My new friends asked me to take some pictures of the thriving goat herd to give to Chatral Rinpoche, and they gathered all 88 goats from their respective fields for the photo shoot. They were all male goats, and so did a lot of head butting as they sparred at the feeding troth. We then walked up to the temple and they gave me a tour. Chatral Rinpoche’s portrait was painted on the wall along with his root teacher and the main figures of the Longchen Nyingthig lineage. There were also Buddhist figures important to the region painted on the wall. Chatral Rinpoche is known for embracing the local culture in addition to flawlessly preserving his own Tibetan Buddhist lineages. The Hindu/Buddhist shrine he built in Pharping in 2008 is an example of that.

My friends built a small snowman and we all posed for a photo in front of it. I hope to return next fall for a one-month retreat if I can get the necessary permissions. They gave me one of their goat herding sticks and it seemed to possess magic powers to prevent fatigue. The same hill that had taken me 45 minutes to climb down took me 30 minutes to climb straight up.

That New Year’s Day Evening I took a photo of the full moon that I had no idea my digital Powershot SX10 camera was capable of. I admit, I am quite proud of my 80x zoom. To celebrate the photographic achievement (and the New Years of course) I invented an exotic mountain drink that combined hot chocolate and a locally made coffee liqueur called Mustang Roksi.
The next day, I climbed to the top of the highest mountain in the area, and thanks to the magic stick was able to climb it one hour faster than local estimates. A Guru Padmasambhava stupa topped the peak of the mountain and circumambulating it, you could see mountain ranges in every direction. I have captured that on video here. I spent four hours doing meditation and prayers there (and taking pictures of course), the best of which you can see here.I made a smoke/incense offering in the large burner by the stupa and repaired a number of prayer flags that had been knocked down by the wind. This mountaintop felt like home to me and may very well be my favorite place in the world.
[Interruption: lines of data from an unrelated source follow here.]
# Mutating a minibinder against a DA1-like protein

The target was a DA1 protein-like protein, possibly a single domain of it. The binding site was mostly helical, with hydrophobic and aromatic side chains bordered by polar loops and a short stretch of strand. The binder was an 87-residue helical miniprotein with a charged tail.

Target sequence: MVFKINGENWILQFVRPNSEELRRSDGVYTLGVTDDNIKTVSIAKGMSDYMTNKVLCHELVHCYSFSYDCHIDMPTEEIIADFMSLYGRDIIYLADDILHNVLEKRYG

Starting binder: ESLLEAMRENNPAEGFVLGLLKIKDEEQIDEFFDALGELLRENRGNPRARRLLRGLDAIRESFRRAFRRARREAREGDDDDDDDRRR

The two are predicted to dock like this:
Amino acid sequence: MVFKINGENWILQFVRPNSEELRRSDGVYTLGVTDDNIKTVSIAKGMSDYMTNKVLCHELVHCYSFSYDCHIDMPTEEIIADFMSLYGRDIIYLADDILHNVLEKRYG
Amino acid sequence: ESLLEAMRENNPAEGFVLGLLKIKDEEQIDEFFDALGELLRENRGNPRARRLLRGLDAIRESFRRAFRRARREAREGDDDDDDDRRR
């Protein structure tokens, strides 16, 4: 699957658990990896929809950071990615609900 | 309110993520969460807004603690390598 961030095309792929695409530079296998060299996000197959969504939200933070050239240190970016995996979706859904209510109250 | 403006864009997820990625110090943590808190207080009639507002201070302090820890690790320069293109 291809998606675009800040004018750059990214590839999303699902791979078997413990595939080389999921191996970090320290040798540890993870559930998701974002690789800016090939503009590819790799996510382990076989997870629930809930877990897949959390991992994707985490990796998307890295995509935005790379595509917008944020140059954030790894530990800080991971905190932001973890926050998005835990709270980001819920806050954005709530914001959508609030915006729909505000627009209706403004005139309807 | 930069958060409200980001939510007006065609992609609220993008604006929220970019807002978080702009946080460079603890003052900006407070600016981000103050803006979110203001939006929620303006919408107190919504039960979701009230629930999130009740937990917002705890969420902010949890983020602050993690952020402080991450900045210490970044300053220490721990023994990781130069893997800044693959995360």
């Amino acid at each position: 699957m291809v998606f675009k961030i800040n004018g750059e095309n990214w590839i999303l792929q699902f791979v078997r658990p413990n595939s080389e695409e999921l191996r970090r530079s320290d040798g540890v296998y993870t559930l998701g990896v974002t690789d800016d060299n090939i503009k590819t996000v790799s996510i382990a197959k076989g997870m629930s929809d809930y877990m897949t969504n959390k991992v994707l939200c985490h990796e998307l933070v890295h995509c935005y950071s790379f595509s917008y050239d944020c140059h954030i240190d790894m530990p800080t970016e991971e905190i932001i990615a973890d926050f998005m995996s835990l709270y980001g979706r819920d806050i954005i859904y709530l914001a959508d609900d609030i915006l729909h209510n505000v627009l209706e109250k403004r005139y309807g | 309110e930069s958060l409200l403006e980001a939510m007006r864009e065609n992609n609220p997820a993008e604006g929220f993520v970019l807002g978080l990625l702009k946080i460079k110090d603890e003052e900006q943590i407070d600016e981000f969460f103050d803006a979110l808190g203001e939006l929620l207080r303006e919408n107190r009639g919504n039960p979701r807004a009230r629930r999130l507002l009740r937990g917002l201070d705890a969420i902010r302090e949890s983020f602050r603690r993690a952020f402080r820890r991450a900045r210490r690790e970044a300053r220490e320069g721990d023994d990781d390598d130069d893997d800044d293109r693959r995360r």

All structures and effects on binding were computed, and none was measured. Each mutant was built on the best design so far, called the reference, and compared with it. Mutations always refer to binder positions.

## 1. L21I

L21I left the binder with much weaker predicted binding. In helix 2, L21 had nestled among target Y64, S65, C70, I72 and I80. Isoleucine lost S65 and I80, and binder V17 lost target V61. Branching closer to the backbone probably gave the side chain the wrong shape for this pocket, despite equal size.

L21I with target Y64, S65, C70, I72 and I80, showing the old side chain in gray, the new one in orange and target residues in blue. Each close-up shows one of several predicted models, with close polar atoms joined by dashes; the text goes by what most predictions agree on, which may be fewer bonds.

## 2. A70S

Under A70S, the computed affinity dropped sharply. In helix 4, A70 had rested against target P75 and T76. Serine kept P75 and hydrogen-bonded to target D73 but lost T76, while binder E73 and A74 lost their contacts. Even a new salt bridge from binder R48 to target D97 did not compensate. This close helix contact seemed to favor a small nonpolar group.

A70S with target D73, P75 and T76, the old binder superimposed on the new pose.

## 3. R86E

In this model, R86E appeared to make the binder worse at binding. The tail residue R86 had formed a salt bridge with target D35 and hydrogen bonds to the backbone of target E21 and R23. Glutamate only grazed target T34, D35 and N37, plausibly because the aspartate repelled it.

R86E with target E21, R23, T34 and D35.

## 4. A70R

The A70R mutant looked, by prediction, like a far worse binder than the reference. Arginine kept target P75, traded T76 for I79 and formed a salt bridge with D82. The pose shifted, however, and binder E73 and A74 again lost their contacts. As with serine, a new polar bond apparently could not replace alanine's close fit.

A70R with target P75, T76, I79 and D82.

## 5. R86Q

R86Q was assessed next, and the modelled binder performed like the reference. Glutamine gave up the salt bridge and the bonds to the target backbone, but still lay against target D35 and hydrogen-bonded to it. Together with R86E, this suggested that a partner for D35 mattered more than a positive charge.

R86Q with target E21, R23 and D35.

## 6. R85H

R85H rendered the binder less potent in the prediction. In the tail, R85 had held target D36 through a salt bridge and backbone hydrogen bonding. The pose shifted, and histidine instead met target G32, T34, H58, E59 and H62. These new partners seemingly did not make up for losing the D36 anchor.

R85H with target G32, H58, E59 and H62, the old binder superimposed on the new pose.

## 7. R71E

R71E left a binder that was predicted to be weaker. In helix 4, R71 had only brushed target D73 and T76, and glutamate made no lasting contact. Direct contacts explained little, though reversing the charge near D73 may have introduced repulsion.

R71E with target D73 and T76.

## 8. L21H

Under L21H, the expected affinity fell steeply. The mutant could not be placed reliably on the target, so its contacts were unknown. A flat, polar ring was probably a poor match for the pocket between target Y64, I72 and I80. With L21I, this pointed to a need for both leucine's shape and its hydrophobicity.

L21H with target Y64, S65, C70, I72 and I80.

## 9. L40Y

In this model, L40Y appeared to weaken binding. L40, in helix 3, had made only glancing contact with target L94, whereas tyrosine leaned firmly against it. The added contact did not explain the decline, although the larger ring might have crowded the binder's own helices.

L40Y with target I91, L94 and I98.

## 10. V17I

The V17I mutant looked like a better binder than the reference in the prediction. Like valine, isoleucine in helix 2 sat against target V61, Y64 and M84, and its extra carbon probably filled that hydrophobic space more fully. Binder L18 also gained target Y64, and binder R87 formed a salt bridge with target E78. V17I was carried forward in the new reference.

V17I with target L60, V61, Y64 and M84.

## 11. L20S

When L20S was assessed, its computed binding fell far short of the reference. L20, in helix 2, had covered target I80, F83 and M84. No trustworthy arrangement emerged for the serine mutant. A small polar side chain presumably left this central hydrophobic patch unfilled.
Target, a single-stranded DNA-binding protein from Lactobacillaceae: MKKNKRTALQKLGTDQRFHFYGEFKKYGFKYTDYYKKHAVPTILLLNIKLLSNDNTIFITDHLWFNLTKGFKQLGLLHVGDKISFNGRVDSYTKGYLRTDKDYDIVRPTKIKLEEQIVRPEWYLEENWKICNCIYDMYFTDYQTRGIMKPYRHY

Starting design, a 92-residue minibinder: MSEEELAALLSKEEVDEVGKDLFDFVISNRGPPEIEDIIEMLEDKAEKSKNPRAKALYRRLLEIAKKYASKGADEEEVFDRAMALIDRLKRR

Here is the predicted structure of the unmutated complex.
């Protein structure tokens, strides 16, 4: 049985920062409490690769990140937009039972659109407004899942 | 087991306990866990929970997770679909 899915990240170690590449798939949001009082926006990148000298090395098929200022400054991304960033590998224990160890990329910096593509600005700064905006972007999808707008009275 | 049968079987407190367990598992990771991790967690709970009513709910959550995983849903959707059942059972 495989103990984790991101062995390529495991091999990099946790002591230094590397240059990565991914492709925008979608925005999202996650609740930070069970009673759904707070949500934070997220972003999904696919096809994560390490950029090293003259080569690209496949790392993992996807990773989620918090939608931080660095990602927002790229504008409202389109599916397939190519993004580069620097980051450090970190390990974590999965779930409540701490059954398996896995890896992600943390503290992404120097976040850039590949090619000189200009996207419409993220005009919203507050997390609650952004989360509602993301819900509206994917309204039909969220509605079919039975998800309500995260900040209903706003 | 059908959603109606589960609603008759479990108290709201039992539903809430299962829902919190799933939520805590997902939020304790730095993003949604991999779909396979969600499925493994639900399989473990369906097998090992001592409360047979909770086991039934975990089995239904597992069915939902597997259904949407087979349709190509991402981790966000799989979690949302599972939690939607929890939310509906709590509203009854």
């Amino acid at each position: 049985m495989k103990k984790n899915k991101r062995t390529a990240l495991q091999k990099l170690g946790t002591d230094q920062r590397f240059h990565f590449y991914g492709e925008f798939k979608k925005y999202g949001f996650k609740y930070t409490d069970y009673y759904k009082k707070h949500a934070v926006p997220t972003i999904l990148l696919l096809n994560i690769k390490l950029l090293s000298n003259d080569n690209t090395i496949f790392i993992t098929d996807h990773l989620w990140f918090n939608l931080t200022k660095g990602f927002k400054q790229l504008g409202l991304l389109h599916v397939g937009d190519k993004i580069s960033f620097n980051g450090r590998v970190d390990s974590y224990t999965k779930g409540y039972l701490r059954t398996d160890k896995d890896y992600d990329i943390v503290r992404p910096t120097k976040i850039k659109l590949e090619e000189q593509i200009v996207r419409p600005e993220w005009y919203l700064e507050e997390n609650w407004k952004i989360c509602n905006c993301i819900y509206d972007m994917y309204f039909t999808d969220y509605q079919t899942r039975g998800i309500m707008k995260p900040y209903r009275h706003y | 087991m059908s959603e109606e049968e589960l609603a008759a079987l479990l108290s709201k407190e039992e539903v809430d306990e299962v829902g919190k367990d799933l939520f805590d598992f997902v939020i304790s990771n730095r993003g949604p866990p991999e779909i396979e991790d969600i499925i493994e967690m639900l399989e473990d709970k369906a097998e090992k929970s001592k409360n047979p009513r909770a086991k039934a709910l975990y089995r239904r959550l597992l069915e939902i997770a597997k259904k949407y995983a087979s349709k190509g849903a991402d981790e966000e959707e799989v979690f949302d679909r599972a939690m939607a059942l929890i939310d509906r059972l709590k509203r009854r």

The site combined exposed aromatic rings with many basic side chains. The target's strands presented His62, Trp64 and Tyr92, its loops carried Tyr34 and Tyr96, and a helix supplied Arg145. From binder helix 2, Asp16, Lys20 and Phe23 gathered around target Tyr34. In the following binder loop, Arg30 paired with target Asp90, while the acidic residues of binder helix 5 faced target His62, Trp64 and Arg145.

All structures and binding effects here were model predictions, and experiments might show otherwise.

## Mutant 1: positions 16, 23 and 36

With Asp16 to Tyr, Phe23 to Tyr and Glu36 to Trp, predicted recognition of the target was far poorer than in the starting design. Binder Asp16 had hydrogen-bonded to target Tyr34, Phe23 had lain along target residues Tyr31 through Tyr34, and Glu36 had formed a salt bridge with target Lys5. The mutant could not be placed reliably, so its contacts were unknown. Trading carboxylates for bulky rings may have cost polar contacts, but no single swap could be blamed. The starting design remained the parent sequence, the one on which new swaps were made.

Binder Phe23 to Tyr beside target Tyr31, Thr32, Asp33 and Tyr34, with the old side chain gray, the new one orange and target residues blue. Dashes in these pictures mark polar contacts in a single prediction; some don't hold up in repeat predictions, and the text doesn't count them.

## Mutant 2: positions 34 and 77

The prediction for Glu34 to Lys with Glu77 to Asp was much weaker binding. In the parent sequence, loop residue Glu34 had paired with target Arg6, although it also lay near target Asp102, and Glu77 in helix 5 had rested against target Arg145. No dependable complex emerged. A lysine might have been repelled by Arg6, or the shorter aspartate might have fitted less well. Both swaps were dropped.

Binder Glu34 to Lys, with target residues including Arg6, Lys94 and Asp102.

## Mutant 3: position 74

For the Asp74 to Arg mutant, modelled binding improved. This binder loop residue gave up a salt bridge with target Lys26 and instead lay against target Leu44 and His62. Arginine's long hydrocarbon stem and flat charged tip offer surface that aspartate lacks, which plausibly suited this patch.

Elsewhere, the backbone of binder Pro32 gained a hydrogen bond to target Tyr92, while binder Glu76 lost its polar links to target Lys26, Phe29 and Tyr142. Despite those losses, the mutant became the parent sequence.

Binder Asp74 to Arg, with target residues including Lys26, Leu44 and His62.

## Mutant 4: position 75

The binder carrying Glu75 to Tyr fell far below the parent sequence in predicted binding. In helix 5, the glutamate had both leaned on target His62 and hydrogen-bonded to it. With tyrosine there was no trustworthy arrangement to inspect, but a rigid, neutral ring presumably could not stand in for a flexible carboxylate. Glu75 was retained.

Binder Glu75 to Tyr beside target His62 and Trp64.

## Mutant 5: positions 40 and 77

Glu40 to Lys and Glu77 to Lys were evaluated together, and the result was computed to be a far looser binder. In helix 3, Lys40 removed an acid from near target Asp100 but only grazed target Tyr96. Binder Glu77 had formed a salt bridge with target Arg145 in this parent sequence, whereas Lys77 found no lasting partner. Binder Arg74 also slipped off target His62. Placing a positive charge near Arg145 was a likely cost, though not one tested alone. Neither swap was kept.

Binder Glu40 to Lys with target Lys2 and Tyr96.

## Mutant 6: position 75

The next morning, I descended toward the river to visit a cave that Milarepa had meditated in. Milarepa is the most famous Tibetan-born Buddhist of all time and you can read about him here. I meditated in his cave for ½ hour after offering a large butter lamp (Buddhist candle) and it was easily the most poignant meditation of my life. Thanks to being supercharged by this experience (and with the magic stick of course), I made it from the cave to my destination (Thimbu, where I caught my bus) in less than half the time estimated by the locals.

Yolmo is truly a paradise for Buddhist practitioners and I will do whatever I can to return in the fall.